JPMorgan CEO Jamie Dimon has made it clear that the banking business will proceed to oppose the Digital Asset Market Readability Act (CLARITY), a landmark crypto market-structure invoice presently advancing in Congress. Talking to Fox Enterprise on Might 29, Dimon particularly criticized crypto alternate Coinbase and its CEO, Brian Armstrong, for his or her lobbying efforts in favor of the laws.
Dimon argued that the newest model of the CLARITY Act provides crypto companies unfair benefits over conventional banks. In response to him, the invoice permits firms to pay curiosity on deposits and stablecoin balances with out being topic to the identical Anti-Cash Laundering (AML), sanctions, and capital reserve necessities imposed on banks underneath the Financial institution Secrecy Act (BSA).

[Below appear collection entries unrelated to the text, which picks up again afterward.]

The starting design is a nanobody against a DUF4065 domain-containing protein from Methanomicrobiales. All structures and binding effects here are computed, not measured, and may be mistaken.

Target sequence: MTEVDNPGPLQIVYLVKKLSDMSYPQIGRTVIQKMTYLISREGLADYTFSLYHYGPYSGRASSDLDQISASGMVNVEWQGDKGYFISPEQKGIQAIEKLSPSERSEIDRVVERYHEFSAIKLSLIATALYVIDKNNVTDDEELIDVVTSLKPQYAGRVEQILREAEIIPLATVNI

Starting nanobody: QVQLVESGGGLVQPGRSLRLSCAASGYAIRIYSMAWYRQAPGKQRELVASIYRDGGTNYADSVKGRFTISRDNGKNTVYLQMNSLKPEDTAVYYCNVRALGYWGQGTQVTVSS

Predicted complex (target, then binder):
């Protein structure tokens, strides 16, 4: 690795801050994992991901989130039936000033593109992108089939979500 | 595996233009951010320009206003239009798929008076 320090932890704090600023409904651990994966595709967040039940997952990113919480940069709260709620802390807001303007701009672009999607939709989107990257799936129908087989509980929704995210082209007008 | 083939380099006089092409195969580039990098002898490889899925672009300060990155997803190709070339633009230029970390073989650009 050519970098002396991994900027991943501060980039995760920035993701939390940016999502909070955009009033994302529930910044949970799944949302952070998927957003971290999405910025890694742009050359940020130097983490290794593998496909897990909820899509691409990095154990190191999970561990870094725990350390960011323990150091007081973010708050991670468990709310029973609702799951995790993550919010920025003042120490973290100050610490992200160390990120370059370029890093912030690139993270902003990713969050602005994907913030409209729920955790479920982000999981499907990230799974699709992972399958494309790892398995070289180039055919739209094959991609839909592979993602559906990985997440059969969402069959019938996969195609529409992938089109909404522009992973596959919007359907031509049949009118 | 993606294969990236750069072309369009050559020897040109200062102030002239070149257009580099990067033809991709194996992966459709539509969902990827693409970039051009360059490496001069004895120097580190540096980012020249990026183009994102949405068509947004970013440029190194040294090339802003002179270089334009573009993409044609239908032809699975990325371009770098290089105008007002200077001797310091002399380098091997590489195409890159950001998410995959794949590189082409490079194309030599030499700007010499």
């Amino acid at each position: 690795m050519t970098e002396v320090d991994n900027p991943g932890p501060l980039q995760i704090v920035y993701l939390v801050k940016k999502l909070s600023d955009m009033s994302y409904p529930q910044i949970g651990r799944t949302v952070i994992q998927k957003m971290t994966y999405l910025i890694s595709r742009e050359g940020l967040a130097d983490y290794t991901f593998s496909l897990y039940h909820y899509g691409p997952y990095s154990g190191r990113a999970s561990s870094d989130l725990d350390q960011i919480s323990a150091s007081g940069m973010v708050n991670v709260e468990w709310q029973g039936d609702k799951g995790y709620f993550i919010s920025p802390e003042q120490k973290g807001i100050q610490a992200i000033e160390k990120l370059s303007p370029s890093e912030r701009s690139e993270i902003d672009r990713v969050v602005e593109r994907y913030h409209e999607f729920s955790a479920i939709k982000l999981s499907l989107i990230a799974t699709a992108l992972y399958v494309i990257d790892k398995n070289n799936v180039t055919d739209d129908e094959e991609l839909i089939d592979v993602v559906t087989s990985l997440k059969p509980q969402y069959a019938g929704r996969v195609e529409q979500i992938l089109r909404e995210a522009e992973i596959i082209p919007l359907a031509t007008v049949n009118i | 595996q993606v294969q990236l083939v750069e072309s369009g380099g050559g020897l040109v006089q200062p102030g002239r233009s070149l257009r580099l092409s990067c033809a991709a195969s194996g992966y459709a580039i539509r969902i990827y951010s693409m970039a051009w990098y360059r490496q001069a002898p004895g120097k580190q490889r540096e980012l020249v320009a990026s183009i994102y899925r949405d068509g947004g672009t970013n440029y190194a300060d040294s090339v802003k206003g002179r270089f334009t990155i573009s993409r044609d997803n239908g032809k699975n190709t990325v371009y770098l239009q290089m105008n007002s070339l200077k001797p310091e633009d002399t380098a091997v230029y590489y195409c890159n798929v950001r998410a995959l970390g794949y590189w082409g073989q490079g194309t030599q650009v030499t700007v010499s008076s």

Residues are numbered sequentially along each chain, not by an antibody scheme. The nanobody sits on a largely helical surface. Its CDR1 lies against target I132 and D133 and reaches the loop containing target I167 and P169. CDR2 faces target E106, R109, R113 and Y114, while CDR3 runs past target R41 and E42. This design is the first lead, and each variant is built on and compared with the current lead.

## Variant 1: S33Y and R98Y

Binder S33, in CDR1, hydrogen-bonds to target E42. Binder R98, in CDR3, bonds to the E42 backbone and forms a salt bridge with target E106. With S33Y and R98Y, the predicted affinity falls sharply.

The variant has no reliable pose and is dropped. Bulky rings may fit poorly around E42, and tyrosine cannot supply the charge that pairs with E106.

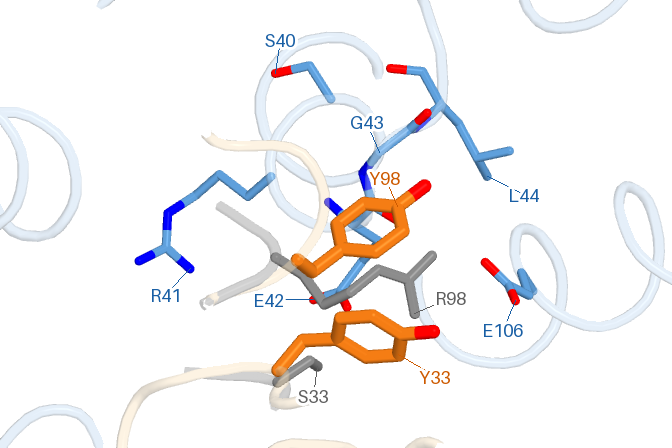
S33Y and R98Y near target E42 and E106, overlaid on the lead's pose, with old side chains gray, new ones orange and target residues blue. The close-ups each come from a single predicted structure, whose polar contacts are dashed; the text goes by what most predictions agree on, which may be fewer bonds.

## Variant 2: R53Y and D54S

“The banks is not going to settle for it that approach,” Dimon said. “If crypto firms need to provide yield-bearing merchandise, they need to apply for banking charters.” Dimon additionally took a swipe at Armstrong, accusing him of spending “tons of of tens of millions of {dollars}” on lobbying efforts in Washington to push the laws ahead.
The CLARITY Act: A Regulatory Turning Level
The CLARITY Act, launched in 2025, goals to determine a complete regulatory framework for cryptocurrencies within the U.S. It seeks to resolve jurisdictional disputes between the Securities and Trade Fee (SEC) and the Commodity Futures Buying and selling Fee (CFTC), whereas offering clearer guidelines for digital asset exchanges, brokers, and custodians. The invoice would explicitly outline which property fall underneath the SEC’s purview as securities and that are commodities regulated by the CFTC.

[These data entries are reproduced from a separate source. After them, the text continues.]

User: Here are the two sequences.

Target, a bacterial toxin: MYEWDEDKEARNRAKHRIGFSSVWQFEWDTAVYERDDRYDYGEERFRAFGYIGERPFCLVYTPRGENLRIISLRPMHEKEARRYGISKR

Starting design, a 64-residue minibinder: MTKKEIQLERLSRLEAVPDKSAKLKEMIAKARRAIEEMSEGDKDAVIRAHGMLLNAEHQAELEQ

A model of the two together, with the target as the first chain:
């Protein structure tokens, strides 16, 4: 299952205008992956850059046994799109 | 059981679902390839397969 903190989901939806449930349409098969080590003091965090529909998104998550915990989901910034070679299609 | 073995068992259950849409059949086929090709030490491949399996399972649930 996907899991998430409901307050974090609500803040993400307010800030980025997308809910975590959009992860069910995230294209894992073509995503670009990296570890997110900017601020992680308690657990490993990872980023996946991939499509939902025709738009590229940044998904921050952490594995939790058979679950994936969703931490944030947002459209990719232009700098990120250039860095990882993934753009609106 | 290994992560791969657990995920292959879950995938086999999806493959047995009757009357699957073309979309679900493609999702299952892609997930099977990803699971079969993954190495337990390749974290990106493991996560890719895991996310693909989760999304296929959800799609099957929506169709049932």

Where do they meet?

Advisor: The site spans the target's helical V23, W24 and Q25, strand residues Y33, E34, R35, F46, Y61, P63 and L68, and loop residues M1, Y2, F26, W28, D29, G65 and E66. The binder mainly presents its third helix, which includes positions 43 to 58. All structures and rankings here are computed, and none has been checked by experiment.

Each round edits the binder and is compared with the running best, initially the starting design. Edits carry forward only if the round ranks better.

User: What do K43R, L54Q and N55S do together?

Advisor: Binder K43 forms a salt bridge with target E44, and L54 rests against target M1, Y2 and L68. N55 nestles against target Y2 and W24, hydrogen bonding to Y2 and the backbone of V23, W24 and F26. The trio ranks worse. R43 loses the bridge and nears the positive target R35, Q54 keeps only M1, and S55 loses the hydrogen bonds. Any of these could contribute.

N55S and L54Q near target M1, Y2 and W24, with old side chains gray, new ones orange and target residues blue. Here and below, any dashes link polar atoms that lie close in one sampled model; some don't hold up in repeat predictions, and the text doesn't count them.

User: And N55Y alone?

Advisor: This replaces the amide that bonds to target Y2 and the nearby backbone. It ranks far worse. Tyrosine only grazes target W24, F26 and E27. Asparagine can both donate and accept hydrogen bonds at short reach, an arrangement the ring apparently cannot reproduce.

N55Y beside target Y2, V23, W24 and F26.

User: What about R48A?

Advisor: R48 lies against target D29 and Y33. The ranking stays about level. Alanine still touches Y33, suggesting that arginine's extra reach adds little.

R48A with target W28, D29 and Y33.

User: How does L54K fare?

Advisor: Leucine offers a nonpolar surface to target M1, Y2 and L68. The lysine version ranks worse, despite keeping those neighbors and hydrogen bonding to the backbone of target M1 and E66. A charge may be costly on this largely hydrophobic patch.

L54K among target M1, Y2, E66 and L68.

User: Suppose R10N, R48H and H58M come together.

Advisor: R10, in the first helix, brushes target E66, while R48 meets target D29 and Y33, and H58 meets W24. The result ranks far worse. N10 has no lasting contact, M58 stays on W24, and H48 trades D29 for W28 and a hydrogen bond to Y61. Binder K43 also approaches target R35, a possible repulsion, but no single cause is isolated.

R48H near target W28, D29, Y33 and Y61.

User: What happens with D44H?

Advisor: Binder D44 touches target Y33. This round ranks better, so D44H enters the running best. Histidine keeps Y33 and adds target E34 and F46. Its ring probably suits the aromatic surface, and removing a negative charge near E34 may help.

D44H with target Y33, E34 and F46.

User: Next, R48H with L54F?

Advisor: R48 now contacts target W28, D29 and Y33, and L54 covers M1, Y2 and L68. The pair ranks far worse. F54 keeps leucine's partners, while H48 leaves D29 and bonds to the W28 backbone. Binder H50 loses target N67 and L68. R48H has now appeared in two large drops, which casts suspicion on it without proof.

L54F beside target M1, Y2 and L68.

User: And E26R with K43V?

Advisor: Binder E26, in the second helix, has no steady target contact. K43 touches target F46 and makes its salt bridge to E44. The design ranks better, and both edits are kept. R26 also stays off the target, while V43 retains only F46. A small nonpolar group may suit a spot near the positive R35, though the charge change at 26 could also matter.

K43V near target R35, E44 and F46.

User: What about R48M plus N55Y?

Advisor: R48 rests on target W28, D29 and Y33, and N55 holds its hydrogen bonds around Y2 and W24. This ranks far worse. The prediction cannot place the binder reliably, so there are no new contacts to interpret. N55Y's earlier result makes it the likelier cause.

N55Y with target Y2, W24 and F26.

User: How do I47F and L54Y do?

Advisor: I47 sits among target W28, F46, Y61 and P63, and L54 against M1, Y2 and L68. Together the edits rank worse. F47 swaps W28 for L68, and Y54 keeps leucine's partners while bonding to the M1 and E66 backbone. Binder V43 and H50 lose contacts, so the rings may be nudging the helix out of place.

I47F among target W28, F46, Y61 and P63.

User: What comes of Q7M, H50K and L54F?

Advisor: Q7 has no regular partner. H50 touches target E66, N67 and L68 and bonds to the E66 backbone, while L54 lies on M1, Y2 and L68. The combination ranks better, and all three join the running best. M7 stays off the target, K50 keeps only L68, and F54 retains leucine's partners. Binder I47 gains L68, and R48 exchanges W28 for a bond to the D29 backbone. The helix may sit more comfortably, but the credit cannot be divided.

After a bipartisan vote within the Senate Banking Committee on Might 14, 2026, the invoice now heads to the Senate flooring for additional debate. Nonetheless, its path to changing into regulation stays unsure, as solely two Democrats joined Republicans in advancing the laws. This lack of broad bipartisan help might result in delays within the Senate.

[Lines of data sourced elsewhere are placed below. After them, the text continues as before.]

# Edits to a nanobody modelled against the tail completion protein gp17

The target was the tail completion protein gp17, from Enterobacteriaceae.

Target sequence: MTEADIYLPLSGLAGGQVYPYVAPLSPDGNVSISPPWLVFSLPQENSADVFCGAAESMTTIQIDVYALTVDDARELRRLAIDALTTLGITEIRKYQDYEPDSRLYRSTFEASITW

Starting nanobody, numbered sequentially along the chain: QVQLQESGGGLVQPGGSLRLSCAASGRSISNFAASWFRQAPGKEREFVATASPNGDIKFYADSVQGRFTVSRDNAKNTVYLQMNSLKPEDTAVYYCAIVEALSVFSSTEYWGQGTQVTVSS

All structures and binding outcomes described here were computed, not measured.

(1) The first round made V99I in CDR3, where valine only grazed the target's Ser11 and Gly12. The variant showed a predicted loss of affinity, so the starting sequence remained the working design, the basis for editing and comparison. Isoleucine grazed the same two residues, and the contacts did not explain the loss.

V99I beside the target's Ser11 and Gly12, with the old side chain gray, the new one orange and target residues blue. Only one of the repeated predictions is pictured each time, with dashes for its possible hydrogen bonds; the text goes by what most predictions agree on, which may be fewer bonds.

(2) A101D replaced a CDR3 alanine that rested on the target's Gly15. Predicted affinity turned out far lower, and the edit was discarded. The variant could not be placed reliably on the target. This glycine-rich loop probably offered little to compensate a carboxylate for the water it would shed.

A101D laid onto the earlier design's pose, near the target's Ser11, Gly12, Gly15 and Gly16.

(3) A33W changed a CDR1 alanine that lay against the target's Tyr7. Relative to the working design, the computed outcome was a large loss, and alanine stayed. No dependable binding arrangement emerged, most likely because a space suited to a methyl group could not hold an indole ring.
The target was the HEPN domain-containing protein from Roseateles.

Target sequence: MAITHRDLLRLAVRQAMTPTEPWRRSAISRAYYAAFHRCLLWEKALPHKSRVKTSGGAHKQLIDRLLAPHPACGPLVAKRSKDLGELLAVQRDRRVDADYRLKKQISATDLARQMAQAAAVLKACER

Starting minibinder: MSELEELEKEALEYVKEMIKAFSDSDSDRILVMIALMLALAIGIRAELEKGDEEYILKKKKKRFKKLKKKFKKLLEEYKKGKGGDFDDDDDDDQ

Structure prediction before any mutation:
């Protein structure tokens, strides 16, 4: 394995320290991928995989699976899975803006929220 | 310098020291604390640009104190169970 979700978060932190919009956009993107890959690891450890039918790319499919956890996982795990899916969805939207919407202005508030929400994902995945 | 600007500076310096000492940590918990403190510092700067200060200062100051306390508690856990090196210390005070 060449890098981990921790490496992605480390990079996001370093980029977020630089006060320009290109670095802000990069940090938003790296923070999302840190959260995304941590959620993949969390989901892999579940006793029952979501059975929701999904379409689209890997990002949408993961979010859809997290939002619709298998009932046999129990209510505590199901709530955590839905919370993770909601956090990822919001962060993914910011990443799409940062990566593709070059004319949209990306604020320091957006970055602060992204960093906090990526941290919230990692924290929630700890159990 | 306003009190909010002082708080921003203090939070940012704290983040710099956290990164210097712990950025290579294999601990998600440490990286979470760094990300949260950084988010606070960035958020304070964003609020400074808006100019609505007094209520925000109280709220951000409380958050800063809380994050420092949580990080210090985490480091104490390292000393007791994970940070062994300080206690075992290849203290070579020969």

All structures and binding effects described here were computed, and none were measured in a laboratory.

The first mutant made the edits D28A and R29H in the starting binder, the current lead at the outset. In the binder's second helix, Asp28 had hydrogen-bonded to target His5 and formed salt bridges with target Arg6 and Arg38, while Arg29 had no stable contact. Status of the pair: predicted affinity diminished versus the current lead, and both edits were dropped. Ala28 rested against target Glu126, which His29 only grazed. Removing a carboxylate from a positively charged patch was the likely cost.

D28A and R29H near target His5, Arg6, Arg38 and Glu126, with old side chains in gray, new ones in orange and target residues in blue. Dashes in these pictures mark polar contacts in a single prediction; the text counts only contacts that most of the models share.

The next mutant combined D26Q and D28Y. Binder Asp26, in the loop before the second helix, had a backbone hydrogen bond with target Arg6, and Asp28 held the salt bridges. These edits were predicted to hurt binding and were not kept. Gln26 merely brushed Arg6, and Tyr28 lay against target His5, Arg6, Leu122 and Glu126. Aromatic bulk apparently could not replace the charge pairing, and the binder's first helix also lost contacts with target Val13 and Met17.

Market Sentiment and Legislative Odds
The CLARITY Act’s progress has stirred optimism in components of the crypto sector. Following the committee’s vote, betting markets on platforms like Polymarket indicated a 68% likelihood of the invoice passing by the top of 2026. Nonetheless, that likelihood has since dipped to 59%, reflecting rising considerations about partisan gridlock and potential hurdles within the legislative course of.
For crypto companies like Coinbase, the stakes are excessive. The CLARITY Act provides a possible pathway for regulatory certainty, which may appeal to institutional capital and foster innovation within the business. Nonetheless, conventional banks and their regulators stay cautious of making a twin monetary system with totally different guidelines for crypto and banking.
What’s Subsequent?
The CLARITY Act’s future hinges on whether or not lawmakers can bridge partisan divides and handle criticisms from the banking sector. If handed, it could characterize essentially the most important step but towards integrating cryptocurrencies into the U.S. regulatory framework, doubtlessly aligning U.S. oversight with worldwide requirements just like the EU’s Markets in Crypto-Property (MiCA) regulation.
For now, buyers and business stakeholders might be carefully monitoring developments in Congress, in addition to the rising tensions between conventional finance and the crypto sector. The following key milestone would be the Senate vote, although no date has been set but.